How to implement GEGENPRESSING – ein Leitfaden anhand Klopps Liverpool 2015-2018
Als Liverpool-Fan war es ein Geschenk, Jürgen Klopps Ära hautnah miterleben zu dürfen – nicht nur wegen der Titel, sondern wegen der Art und Weise, wie Liverpool gespielt und gepresst hat. Besonders das Gegenpressing entwickelte sich unter Klopp zur zentralen Identität der Mannschaft und prägte den modernen Spitzenfußball nachhaltig. Vom Moment seiner Ankunft bis zu seinem emotionalen Abschied hat Klopp nicht nur ein Team geformt, sondern eine Spielidee kultiviert – intensiv und organisiert.
In vielen Gesprächen mit Trainern fällt jedoch auf: Das Gegenpressing bleibt oft ein blinder Fleck. Es wird zwar geschätzt, aber selten so detailliert durchdrungen und vermittelt wie andere Spielphasen. Dabei liegt gerade in der Qualität und Systematik des Gegenpressings – wie es Klopp in Liverpool etablierte – eine große Chance auf Spielkontrolle und Dominanz.
Gemeinsam mit LL widmen wir uns nun in einer Artikelreihe der Organisation, Entwicklung und möglichen didaktischen Etablierung des Gegenpressings. Dieser erste Beitrag bildet den Auftakt eines Leitfadens: Wie kann Gegenpressing in einer neuen Mannschaft entwickelt werden – inspiriert von den ersten drei Jahren Klopps bei Liverpool? Weitere Artikel zu strukturellen Details, der didaktischen Entwicklung und zur Rolle des Ballbesitzspiels als Vorbereitung auf das Gegenpressing folgen.

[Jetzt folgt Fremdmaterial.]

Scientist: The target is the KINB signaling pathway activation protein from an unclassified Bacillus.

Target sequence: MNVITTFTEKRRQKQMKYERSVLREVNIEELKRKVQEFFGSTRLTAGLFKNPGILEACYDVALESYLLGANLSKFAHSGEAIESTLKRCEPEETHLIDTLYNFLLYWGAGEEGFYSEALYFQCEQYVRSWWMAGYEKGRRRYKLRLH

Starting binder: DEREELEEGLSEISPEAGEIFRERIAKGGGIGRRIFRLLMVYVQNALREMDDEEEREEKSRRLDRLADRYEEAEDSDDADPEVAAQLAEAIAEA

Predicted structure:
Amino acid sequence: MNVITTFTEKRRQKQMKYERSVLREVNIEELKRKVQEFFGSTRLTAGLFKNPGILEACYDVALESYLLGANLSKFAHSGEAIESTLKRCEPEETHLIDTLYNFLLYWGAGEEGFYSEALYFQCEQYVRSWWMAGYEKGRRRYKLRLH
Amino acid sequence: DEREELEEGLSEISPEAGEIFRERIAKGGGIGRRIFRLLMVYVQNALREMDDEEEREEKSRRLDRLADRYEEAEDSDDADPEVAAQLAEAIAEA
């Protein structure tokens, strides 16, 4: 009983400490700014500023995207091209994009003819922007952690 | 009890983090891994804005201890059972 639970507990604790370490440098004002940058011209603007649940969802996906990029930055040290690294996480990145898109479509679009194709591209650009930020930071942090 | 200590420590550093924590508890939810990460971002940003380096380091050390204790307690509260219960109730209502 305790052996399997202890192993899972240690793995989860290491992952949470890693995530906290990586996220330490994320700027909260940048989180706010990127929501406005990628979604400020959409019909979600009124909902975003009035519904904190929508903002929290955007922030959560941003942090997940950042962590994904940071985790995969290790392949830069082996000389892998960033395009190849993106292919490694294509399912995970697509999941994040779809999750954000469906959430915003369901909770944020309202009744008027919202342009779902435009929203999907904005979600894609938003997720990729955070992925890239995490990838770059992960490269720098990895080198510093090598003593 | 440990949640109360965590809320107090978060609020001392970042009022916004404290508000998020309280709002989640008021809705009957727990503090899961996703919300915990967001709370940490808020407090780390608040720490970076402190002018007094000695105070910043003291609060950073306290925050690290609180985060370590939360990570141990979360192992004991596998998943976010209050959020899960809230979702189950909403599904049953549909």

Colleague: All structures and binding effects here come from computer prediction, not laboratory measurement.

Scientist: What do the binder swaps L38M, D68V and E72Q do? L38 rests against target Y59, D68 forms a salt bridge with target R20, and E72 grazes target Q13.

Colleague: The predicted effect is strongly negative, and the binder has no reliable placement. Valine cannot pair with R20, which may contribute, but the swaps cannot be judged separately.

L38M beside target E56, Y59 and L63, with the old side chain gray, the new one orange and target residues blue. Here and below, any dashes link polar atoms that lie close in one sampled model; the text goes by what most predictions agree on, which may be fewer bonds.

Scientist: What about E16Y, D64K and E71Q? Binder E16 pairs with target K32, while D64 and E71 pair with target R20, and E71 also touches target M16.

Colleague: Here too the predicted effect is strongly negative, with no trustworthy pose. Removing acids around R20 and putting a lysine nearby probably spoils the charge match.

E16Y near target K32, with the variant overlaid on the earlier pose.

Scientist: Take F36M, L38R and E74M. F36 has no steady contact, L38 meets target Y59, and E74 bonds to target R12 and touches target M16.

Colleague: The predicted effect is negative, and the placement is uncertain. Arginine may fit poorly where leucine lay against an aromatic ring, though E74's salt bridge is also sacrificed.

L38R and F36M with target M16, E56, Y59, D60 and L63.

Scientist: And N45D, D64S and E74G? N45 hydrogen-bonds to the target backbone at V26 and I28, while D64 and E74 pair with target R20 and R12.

Im Zentrum von Klopps Gegenpressing stehen drei grundlegende Haltungen & Ziele, die eng ineinandergreifen:
- Kollektive Absicht zum Ballgewinn:
Die Mannschaft verfolgt nach einem Ballverlust das Ziel, den Ball schnellstmöglichst zurückzuerobern – Für Klopp ist das der „perfekte Moment für einen Ballgewinn“. - Vorbereitung im eigenen Ballbesitz:
Bereits im Ballbesitz wird die strukturelle Voraussetzung fürs erfolgreiche Gegenpressing geschaffen. - Individueller Impuls zum Pressing:
Jeder einzelne Spieler ist aufgefordert, beim Ballverlust sofort zu agieren.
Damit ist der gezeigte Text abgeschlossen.